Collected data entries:
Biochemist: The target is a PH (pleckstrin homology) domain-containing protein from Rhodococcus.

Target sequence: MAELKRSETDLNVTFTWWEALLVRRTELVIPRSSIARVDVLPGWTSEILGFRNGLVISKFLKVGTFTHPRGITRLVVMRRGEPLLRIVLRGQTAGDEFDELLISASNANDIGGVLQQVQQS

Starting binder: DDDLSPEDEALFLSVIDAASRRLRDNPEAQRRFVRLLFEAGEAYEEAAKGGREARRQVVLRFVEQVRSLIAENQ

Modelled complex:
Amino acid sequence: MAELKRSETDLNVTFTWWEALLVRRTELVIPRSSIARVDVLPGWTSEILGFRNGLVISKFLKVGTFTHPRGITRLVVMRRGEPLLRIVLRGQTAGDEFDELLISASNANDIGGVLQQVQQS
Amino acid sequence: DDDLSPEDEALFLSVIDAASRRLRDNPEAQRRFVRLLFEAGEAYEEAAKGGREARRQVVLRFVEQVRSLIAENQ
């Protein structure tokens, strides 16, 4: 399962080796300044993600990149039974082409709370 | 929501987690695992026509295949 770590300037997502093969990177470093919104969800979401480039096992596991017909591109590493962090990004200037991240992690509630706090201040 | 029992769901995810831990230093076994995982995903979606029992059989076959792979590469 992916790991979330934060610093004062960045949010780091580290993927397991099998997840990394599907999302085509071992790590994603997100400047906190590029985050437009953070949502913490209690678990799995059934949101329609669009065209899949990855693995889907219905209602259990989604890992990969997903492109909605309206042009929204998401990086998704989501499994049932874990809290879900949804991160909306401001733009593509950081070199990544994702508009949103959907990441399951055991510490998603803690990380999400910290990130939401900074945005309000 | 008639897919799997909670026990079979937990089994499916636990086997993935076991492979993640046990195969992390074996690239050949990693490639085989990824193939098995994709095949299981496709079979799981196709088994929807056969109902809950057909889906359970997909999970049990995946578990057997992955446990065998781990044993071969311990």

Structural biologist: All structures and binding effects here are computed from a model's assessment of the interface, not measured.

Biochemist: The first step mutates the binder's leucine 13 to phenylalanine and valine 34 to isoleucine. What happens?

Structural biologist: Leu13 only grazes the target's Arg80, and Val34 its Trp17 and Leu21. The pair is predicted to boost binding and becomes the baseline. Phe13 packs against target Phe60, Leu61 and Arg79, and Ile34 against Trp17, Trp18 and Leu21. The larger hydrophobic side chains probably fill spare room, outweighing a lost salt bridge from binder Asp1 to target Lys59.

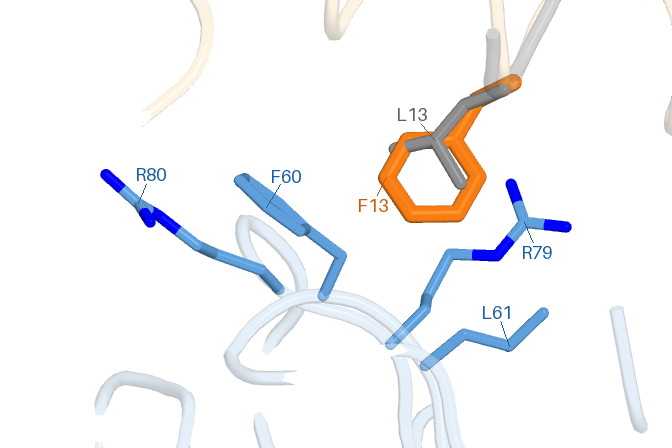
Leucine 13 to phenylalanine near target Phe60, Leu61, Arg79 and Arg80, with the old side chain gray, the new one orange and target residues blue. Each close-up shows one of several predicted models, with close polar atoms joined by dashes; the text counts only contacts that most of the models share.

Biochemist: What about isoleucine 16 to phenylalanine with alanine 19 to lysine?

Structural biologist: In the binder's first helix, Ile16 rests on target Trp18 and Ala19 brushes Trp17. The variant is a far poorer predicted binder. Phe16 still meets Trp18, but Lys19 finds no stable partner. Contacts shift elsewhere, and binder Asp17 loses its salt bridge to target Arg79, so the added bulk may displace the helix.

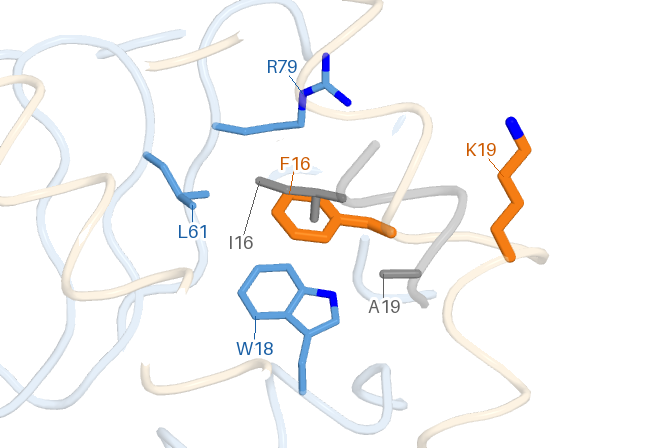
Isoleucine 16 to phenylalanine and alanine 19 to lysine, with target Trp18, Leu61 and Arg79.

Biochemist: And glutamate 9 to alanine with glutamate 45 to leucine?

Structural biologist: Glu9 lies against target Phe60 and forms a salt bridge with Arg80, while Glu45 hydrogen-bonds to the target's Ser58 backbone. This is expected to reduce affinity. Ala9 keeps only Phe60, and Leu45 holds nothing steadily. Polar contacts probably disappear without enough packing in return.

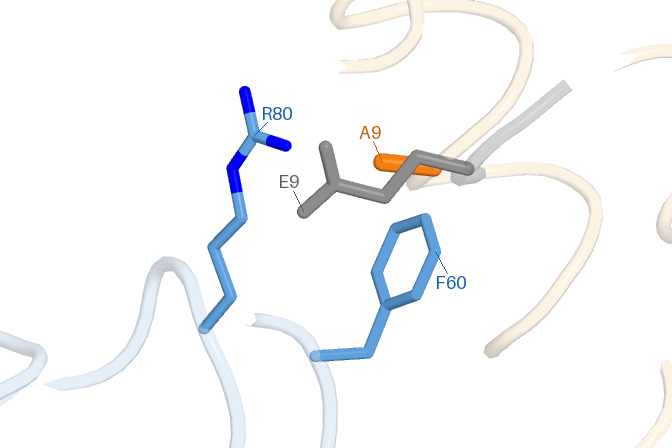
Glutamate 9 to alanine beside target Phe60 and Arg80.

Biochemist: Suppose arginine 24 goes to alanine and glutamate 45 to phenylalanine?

## Task instructions
Report each line above containing the string "acid".

## Solution to the exercise
Amino acid sequence: MAELKRSETDLNVTFTWWEALLVRRTELVIPRSSIARVDVLPGWTSEILGFRNGLVISKFLKVGTFTHPRGITRLVVMRRGEPLLRIVLRGQTAGDEFDELLISASNANDIGGVLQQVQQS
Amino acid sequence: DDDLSPEDEALFLSVIDAASRRLRDNPEAQRRFVRLLFEAGEAYEEAAKGGREARRQVVLRFVEQVRSLIAENQ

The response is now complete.